(Data extracted from a collection)
"""
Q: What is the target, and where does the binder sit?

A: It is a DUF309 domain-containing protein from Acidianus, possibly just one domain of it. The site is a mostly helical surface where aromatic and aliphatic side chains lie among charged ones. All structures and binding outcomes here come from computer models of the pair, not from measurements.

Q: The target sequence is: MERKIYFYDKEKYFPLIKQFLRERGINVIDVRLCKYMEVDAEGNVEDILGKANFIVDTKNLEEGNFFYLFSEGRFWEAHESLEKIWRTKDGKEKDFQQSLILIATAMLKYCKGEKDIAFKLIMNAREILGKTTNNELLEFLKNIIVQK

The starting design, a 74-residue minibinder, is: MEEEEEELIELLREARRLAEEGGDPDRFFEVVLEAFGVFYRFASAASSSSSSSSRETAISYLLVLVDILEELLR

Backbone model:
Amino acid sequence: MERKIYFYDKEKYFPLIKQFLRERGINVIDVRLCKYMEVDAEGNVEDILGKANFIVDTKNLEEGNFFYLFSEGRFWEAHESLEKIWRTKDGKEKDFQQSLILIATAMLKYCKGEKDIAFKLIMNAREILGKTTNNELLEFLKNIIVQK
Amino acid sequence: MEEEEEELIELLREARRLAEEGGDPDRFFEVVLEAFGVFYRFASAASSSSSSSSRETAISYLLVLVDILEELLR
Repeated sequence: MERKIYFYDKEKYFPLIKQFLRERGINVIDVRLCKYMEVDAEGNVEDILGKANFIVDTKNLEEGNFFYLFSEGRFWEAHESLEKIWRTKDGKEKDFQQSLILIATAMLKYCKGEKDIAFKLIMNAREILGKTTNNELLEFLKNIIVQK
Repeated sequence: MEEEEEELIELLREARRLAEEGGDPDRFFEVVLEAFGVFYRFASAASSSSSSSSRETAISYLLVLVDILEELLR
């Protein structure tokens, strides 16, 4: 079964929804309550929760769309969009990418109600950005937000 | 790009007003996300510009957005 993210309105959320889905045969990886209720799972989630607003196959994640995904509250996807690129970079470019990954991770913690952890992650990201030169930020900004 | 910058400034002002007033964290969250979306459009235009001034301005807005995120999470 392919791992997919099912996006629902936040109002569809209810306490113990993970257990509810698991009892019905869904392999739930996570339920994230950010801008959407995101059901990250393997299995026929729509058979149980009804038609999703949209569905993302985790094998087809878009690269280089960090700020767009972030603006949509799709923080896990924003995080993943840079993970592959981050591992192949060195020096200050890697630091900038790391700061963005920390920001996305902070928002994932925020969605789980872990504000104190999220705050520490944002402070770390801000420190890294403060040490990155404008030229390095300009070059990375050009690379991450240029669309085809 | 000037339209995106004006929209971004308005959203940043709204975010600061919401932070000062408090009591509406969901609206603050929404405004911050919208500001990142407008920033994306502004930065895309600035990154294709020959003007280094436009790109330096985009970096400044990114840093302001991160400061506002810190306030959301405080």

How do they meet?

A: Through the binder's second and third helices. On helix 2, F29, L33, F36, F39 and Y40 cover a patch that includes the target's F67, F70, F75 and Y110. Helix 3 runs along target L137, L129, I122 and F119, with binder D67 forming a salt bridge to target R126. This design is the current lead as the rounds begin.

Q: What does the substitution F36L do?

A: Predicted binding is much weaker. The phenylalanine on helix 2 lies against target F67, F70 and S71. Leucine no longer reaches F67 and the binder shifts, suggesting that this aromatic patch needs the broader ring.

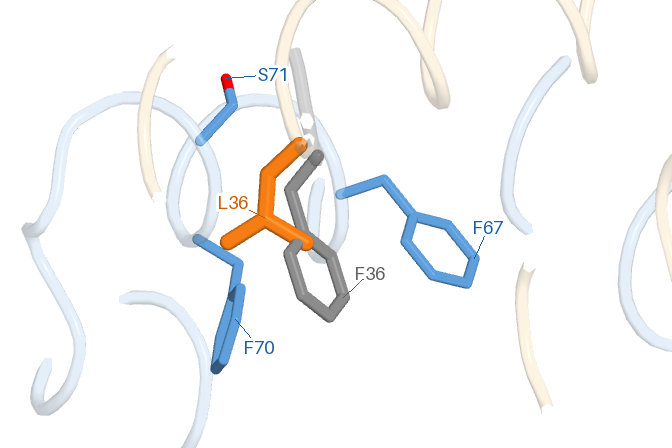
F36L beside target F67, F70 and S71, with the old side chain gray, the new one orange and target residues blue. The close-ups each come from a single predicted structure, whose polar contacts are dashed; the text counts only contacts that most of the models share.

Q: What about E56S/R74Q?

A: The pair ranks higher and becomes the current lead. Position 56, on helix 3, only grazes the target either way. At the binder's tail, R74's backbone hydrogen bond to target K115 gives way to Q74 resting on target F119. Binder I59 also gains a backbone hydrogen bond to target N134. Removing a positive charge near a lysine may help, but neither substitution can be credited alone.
"""
TASK REQUIREMENTS:
Please retype exactly the lines from the one containing "A: Through the" to the last line of the records above, both included, without any pictures.

TASK ANSWER:
A: Through the binder's second and third helices. On helix 2, F29, L33, F36, F39 and Y40 cover a patch that includes the target's F67, F70, F75 and Y110. Helix 3 runs along target L137, L129, I122 and F119, with binder D67 forming a salt bridge to target R126. This design is the current lead as the rounds begin.

Q: What does the substitution F36L do?

A: Predicted binding is much weaker. The phenylalanine on helix 2 lies against target F67, F70 and S71. Leucine no longer reaches F67 and the binder shifts, suggesting that this aromatic patch needs the broader ring.

F36L beside target F67, F70 and S71, with the old side chain gray, the new one orange and target residues blue. The close-ups each come from a single predicted structure, whose polar contacts are dashed; the text counts only contacts that most of the models share.

Q: What about E56S/R74Q?

A: The pair ranks higher and becomes the current lead. Position 56, on helix 3, only grazes the target either way. At the binder's tail, R74's backbone hydrogen bond to target K115 gives way to Q74 resting on target F119. Binder I59 also gains a backbone hydrogen bond to target N134. Removing a positive charge near a lysine may help, but neither substitution can be credited alone.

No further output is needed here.